On Obama's last day in office, a final act of mercy

President Obama punctuated his legacy of clemency and criminal justice reform on Thursday, commuting the sentences of 330 federal inmates convicted of drug crimes.

Pablo Martinez Monsivais/AP
President Obama speaks during his final presidential news conference, on Jan. 18, in the briefing room of the White House in Washington. In his last major act as president, Mr. Obama cut short the sentences of 330 federal inmates convicted of drug crimes.

President Obama continued his record-breaking run of commutations to reformed drug criminals right up to his last hours in the White House, granting clemency to 330 federal prisoners on Thursday.

As staffers moved down the White House halls, packing Mr.
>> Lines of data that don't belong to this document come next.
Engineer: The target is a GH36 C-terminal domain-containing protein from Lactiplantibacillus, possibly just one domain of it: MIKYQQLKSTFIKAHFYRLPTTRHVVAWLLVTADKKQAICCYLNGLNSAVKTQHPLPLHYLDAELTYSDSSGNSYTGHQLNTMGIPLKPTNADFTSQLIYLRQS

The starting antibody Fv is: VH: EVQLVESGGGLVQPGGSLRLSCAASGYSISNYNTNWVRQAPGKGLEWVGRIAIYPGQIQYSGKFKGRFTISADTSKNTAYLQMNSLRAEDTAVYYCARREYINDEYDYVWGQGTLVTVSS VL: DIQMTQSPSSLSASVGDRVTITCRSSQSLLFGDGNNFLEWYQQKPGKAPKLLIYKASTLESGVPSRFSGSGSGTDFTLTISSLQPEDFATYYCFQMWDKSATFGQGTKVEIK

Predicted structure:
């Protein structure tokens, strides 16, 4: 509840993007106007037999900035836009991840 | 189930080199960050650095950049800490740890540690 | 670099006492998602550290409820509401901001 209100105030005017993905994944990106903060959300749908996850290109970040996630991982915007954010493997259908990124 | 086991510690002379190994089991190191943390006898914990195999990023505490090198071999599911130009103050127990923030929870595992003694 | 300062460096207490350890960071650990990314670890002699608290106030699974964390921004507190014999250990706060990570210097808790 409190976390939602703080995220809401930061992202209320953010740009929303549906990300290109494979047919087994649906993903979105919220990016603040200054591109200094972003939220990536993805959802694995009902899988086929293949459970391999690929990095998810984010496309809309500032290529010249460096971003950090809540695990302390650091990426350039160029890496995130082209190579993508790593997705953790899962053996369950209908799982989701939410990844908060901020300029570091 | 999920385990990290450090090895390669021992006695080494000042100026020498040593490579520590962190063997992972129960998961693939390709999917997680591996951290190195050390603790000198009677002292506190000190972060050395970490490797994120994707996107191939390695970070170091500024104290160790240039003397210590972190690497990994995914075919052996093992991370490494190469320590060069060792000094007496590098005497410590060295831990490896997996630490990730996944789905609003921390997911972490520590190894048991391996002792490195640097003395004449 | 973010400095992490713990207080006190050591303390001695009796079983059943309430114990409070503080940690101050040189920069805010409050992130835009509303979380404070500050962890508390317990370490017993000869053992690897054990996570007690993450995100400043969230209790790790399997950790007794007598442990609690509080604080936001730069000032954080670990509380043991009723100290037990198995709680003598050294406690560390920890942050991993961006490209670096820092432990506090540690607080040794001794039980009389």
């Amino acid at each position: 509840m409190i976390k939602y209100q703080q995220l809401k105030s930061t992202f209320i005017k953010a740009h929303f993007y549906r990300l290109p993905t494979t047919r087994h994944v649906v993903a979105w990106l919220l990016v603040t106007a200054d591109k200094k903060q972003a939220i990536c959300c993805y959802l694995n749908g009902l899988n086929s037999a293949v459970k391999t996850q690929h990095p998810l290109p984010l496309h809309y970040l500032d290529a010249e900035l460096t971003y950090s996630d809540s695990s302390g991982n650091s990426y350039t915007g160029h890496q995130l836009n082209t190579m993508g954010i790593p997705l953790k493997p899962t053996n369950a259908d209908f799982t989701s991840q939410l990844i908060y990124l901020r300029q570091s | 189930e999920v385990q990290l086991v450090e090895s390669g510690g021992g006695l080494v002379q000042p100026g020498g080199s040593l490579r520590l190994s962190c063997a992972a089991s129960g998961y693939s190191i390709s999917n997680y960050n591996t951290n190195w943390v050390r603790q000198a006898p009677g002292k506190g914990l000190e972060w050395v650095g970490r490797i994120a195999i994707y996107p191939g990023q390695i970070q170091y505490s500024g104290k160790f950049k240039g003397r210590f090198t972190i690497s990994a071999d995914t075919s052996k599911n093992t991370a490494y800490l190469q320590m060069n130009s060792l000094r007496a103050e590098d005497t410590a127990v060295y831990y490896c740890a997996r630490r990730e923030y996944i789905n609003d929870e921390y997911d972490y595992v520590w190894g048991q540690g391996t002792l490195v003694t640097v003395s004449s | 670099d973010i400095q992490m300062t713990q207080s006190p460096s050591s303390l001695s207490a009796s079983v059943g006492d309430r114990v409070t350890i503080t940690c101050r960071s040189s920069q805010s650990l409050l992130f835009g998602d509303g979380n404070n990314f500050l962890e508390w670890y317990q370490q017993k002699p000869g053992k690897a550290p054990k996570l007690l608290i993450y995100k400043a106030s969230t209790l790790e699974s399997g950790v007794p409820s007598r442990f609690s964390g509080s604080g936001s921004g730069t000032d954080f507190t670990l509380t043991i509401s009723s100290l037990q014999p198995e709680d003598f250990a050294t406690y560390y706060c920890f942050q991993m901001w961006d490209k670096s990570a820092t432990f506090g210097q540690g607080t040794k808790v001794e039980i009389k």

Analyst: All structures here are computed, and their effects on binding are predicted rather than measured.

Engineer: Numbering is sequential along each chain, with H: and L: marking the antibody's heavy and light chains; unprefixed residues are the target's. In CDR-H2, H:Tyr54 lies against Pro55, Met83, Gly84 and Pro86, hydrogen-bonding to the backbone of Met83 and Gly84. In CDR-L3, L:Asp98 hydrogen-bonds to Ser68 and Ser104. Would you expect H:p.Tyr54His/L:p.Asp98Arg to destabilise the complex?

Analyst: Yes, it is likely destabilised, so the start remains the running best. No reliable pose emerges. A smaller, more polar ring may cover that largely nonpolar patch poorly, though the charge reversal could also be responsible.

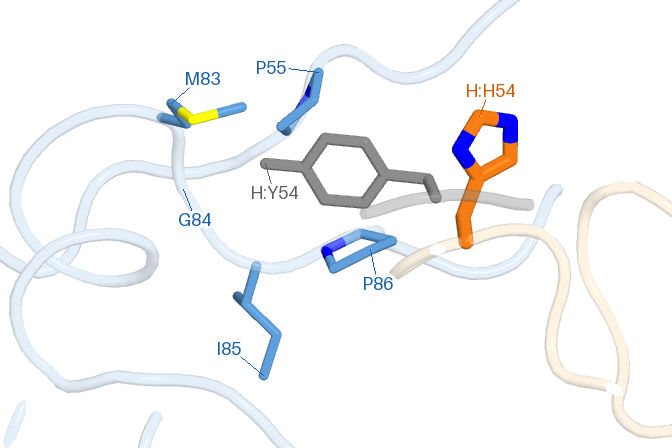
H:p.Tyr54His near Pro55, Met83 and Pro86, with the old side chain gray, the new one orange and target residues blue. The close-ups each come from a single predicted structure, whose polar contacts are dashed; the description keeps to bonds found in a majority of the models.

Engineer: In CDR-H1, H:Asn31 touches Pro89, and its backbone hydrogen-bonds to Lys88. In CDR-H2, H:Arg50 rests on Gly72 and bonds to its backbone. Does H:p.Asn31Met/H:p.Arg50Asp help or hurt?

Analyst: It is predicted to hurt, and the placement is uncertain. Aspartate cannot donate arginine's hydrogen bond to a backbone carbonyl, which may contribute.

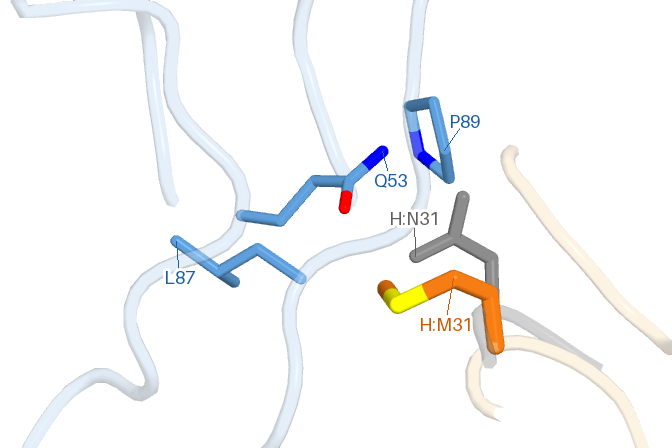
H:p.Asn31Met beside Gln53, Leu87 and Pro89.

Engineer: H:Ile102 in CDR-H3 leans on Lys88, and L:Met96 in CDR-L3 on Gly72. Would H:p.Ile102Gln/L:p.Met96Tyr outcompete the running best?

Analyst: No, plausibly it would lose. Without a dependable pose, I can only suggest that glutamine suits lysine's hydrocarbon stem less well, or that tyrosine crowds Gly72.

Obama’s remaining belongings into boxes, the president signed the largest batch of commutations ever issued on a president in a single day, bringing his total to 1,715.

Obama broke another record, for the number of commutations issued by a single president, when he granted 209 commutations on Tuesday, 109 of which were life sentences, part of his second-term push to ensure that what he saw as an overly punitive US justice system was infused with mercy.
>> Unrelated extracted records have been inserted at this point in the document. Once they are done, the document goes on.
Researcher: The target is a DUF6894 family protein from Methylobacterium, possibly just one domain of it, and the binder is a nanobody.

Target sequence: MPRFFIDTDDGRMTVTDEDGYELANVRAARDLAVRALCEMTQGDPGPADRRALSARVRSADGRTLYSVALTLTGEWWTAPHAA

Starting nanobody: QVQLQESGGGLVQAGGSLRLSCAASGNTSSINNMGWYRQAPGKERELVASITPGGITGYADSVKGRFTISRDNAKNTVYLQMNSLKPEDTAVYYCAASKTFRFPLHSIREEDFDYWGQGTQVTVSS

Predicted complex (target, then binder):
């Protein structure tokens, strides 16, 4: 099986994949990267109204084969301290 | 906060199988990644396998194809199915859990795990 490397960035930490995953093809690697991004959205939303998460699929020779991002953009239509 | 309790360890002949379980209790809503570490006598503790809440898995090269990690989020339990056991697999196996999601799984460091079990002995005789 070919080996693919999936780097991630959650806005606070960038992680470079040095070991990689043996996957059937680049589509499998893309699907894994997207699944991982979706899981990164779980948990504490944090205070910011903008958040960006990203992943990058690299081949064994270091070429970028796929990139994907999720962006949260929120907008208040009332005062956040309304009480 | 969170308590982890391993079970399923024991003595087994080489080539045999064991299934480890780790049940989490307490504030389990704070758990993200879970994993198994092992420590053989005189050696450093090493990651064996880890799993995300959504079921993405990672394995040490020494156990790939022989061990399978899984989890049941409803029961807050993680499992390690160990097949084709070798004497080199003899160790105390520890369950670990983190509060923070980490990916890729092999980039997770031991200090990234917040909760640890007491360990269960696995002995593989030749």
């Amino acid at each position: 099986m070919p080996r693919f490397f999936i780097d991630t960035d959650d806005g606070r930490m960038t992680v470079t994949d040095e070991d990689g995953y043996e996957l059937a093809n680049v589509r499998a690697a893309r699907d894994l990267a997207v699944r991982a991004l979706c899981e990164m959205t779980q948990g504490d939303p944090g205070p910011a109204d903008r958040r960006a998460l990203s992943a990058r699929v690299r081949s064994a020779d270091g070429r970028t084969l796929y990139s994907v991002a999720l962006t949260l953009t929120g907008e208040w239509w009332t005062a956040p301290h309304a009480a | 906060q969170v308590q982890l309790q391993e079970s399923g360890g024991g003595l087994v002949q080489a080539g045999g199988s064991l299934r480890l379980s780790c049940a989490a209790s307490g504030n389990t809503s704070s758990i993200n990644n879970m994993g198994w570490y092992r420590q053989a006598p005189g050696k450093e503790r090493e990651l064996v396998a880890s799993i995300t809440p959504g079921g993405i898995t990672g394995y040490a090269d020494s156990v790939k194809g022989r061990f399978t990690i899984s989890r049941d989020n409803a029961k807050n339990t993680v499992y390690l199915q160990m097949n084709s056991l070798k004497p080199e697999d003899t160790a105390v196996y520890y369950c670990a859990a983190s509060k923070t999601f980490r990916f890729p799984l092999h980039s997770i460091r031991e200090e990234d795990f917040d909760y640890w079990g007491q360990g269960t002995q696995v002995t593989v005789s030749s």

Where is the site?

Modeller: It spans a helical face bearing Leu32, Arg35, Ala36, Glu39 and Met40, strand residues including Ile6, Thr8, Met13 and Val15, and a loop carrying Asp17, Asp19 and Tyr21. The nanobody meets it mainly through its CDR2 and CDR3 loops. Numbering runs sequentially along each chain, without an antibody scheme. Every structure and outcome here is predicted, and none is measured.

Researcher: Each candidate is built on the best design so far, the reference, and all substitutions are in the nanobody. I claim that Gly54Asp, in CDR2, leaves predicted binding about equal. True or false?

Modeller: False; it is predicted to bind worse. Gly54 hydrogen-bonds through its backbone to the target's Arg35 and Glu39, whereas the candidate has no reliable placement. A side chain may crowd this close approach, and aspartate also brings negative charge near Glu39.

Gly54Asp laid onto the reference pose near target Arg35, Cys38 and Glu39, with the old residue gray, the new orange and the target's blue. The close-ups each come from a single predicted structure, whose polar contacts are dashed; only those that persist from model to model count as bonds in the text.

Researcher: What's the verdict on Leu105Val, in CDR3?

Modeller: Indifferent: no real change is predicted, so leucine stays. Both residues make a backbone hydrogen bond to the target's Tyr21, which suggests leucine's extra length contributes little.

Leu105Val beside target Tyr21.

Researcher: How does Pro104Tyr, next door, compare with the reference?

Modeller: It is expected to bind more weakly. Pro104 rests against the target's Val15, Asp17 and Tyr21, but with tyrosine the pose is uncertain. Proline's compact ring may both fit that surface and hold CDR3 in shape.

"He wanted to do it. He wanted the opportunity to look at as many as he could to provide relief," Neil Eggleston, Obama's White House counsel, told the Associated Press in his West Wing office. "He saw the injustice of the sentences that were imposed in many situations, and he has a strong view that people deserve a second chance."
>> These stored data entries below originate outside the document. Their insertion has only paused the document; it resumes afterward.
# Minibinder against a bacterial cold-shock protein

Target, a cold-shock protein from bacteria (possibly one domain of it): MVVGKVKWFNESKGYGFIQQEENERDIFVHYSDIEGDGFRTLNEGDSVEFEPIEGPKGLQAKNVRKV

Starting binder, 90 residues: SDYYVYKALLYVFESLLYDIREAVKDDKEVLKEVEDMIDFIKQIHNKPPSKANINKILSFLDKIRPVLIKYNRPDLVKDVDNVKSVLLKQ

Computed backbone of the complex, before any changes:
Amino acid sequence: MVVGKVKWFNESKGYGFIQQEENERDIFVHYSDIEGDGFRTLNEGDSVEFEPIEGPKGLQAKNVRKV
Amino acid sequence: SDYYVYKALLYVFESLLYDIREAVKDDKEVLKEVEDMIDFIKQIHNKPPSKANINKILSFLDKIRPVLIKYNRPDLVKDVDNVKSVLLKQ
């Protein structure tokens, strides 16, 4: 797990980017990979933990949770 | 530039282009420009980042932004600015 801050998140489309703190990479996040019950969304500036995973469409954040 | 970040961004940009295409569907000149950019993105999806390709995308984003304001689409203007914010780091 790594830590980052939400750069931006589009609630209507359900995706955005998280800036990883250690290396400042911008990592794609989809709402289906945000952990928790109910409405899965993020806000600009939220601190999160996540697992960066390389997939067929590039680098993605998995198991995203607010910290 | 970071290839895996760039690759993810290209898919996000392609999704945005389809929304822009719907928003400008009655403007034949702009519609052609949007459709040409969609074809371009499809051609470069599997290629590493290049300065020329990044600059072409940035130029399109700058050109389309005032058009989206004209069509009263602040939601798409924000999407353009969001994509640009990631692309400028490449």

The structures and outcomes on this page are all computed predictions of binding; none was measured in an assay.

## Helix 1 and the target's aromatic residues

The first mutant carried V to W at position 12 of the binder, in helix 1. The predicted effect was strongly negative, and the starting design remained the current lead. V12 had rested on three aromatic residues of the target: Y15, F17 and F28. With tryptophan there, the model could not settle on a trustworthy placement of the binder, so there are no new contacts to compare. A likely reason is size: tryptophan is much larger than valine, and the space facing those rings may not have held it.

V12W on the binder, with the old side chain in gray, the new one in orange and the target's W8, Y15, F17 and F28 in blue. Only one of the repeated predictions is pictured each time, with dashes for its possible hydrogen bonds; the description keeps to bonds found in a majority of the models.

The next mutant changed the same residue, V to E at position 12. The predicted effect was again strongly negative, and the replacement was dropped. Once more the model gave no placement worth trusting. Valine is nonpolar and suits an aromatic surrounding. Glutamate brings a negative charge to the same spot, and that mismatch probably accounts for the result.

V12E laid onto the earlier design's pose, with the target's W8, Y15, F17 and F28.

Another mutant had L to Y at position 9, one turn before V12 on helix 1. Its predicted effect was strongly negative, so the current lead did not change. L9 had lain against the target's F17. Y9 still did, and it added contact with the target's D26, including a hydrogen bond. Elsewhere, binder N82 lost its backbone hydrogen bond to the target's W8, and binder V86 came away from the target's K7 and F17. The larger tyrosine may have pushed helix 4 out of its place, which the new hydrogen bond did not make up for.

Obama’s second-term ramp up in commutations and pardons aligned with his use of executive powers to push to get results where a Republican-controlled Congress dug in its heels on some of the fundamental reforms he wanted. Obama spent much of his presidency pushing to reform the nation’s harsh sentencing laws, especially legacy ones from the war on drugs. The United States currently houses about half of the world’s prison population.

Along with a record number of commutations, Obama also granted a total of 212 pardons, bringing his total clemency offerings to 1,927, including a total of 568 who were facing life sentences. A commutation cuts short a prison sentence and allows a prisoner to return to their family and civilian life. A pardon goes further – it indicates forgiveness, and restores full rights, such as the right to vote – but is not the same as being declared legally innocent.

Bernard Smith was one of those who had his sentence commuted by Obama, giving him a chance to start over after 13 years away from his wife and children.

Mr. Smith was arrested in 2002 after he agreed to procure marijuana to sell, along with crack cocaine his brother had obtained. After the two sold the drugs to undercover officers, Smith was charged with the more severe distribution of crack cocaine offense, and was sentenced to 22 years behind bars.

His sentence was far longer than his brother’s, given what the court described as his "extensive criminal history." He still had 10 years to serve when he received news Obama had commuted his sentence.

"He's looking to turn his life around," said Michelle Curth, his attorney. "He's a good person who, like so many people, got involved in something he's been punished for already." Smith hopes to get licensed in heating and air conditioning maintenance and has lined up family members to help him adjust.

Obama personally pored over the application of every inmate whose sentence he commuted, a portion of the 16,000 applications the White House received by the August 2016 deadline. Under Obama’s orders, Smith will not be set free until January 2019 – two years after Obama has left office – and only if he enrolls in a residential drug treatment program.

The president favored those whose records showed sincere efforts to reform, get qualifications, and stay in touch with their families.

Earlier this week, the president also commuted the 35-year sentence of former US military intelligence analyst Chelsea Manning, who he said had shown remorse and already served a long enough sentence.

However he stopped short of granting commutations or pardons to other high-profile figures seeking clemency, including accused Army deserter Sgt. Bowe Bergdahl, former Illinois Gov. Rod Blagojevich, and former National Security Agency contractor Edward Snowden.

This report contains material from the Associated Press.